Veterans Affairs Medical Center, Division of Infectious Disease and International Medicine, Schools of Medicine and Dentistry, University of Minnesota, Minneapolis, Minnesota; Division dImmunologie et dAllergie, Centre Hospitalier Universitaire Vaudois, Lausanne, Switzerland; Division of Gastroenterology and the GRASP Digestive Disease Center, Tufts-New England Medical Center Hospital, Tufts University School of Medicine. Boston, Massachusetts; Departments of Microbiology and Pediatrics, University of Pennsylvania School of Medicine, Philadelphia, Pennsylvania; Division of Infectious Diseases, Colorado Center for AIDS Research, University of Colorado at Denver and Health Sciences Center, Denver Veterans Affairs Medical Center, Denver, Colorado

^* To whom correspondence should be addressed. Email: Edward.Janoff{at}uchsc.edu.

	Abstract

Antibodies of the IgA class react with capsular polysaccharides of Streptococcus pneumoniae and support complement-dependent opsonophagocytosis (OPC) of the organism by phagocytes. We characterized the biologic impact of the molecular forms of human monoclonal capsule-specific IgA (monomeric [mIgA], polymeric IgA [pIgA], and secretory IgA [SIgA]) on OPC and susceptibility to cleavage by IgA1 protease.
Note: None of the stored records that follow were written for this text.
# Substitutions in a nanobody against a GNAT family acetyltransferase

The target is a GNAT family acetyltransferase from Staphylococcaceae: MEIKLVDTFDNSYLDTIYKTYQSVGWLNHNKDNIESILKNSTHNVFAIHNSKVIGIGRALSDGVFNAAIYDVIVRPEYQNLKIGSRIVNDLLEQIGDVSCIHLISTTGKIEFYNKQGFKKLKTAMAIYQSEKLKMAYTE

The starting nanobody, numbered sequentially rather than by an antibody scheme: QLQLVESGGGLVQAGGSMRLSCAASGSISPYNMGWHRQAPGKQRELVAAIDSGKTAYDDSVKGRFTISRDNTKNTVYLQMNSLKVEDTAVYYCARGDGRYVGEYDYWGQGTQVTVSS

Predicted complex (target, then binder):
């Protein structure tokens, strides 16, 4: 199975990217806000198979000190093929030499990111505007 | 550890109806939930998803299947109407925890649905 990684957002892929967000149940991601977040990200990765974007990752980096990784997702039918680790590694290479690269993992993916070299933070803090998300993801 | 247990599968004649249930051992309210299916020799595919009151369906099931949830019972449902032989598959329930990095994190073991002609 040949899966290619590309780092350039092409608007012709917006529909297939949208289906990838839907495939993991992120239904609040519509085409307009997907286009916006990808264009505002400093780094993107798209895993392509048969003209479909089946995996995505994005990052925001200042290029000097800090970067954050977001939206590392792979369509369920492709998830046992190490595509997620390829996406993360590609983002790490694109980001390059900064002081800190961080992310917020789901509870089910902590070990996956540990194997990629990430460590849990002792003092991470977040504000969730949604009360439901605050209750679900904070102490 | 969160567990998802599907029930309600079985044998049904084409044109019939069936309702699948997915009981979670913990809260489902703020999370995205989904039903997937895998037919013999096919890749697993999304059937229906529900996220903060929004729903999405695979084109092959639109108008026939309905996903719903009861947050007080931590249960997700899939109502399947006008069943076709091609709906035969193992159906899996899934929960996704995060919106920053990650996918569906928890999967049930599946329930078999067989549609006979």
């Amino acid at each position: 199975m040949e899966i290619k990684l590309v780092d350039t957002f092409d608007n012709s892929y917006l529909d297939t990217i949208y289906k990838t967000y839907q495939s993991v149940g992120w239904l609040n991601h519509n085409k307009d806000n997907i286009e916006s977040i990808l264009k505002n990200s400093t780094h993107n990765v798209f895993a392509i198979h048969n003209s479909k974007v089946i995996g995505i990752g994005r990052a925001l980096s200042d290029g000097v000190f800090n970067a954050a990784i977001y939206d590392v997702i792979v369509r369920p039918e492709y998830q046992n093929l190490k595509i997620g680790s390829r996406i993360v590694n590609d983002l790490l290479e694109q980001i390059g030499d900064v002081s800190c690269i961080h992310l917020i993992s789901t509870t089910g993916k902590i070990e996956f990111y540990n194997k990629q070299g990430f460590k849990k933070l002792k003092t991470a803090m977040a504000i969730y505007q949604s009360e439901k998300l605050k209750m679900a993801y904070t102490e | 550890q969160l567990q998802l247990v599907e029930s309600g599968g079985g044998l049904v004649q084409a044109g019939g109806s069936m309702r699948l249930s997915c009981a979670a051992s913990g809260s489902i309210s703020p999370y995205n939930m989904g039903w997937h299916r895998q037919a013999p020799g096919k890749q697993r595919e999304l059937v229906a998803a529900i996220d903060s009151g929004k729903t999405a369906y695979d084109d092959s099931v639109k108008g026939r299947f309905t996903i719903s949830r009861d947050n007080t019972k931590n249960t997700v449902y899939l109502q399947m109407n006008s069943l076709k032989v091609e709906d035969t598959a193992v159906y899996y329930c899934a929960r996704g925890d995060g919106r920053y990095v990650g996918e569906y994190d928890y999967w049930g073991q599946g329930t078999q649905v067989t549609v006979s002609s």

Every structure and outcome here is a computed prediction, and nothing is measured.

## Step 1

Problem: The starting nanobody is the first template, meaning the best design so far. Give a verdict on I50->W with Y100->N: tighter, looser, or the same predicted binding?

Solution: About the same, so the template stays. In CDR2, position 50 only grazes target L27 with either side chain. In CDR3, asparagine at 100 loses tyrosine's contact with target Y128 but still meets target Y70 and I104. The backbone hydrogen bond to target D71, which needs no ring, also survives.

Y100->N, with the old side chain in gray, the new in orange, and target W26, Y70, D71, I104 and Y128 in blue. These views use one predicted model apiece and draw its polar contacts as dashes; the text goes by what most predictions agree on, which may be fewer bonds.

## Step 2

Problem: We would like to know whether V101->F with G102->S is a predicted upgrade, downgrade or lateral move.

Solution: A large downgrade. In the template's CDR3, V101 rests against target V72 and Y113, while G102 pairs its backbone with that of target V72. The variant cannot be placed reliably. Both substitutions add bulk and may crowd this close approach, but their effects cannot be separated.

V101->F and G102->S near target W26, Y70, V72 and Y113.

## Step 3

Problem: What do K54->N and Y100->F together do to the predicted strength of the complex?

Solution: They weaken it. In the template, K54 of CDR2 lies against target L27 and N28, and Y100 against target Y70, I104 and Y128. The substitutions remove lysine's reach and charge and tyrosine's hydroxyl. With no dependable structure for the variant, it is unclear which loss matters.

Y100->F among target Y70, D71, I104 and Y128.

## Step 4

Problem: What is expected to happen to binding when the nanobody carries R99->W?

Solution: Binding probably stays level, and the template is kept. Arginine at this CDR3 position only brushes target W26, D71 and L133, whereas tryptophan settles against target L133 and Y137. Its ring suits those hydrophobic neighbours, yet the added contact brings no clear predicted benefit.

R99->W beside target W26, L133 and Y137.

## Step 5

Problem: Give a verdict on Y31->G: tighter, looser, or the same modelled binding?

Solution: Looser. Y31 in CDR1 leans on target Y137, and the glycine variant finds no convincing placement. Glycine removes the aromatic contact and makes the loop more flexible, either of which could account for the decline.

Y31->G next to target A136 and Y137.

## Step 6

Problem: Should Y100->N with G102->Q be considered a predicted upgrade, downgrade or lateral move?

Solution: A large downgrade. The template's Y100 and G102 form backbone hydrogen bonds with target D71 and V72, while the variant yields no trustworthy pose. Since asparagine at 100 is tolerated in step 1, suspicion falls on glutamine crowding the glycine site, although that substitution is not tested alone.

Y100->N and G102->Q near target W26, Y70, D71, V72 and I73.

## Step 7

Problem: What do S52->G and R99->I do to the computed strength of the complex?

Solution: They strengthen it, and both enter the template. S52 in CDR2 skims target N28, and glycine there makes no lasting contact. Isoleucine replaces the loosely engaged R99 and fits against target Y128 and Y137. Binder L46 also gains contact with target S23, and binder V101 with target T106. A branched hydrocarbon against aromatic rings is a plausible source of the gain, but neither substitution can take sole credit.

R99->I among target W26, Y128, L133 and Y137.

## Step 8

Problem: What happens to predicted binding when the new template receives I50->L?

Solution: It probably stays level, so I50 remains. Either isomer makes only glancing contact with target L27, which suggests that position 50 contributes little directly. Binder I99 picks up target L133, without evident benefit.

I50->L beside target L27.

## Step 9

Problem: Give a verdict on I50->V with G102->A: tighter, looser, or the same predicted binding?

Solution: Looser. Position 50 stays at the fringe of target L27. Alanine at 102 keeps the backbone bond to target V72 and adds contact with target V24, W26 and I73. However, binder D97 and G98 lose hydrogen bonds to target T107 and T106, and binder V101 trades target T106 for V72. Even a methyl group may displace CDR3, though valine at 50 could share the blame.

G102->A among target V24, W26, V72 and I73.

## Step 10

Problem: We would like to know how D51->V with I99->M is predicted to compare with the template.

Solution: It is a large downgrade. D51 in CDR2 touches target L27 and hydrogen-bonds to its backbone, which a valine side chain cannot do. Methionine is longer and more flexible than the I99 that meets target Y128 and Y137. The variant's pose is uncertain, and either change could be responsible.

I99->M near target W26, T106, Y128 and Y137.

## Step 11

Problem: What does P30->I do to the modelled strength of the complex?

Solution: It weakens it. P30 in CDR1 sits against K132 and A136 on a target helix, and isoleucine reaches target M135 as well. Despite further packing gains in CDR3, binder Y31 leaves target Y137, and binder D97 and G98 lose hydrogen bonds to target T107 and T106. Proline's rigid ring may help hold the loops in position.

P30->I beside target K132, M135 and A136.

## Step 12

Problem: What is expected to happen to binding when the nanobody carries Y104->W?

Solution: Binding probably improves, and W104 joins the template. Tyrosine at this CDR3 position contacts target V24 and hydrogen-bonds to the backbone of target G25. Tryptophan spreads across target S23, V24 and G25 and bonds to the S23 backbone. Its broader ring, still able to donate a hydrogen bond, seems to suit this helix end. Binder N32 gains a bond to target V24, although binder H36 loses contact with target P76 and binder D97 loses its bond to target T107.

The efficiency of SIgA to support OPC of S. pneumoniae was comparable to that of pIgA and both forms exceeded that of mIgA by 5 fold. This structure-function relationship was associated with three factors. First, the avidities, or functional affinities, of both pIgA and SIgA for pneumococcal capsules exceeded that of mIgA. Second, both pIgA and S-IgA required less complement to achieve similar levels of bacterial OPC than did mIgA, indicating that secretory component does not hinder the effect of complement. Third, both pIgA and SIgA mediated agglutination of the organism, whereas mIgA did not. All three forms of capsule-specific IgA showed comparable susceptibilities to cleavage and functional inhibition by bacterial IgA1 protease, demonstrating that secretory component does not prevent the proteolytic degradation of IgA1 by IgA1 protease. IgA1 cleavage results in formation of identical Fab fragments for each of the molecular forms, thereby abolishing the contribution of multivalence of pIgA and S-IgA. In summary, the polymeric forms of IgA (both pIgA and SIgA) provide a substantial advantage in binding, agglutination and OPC of the organism.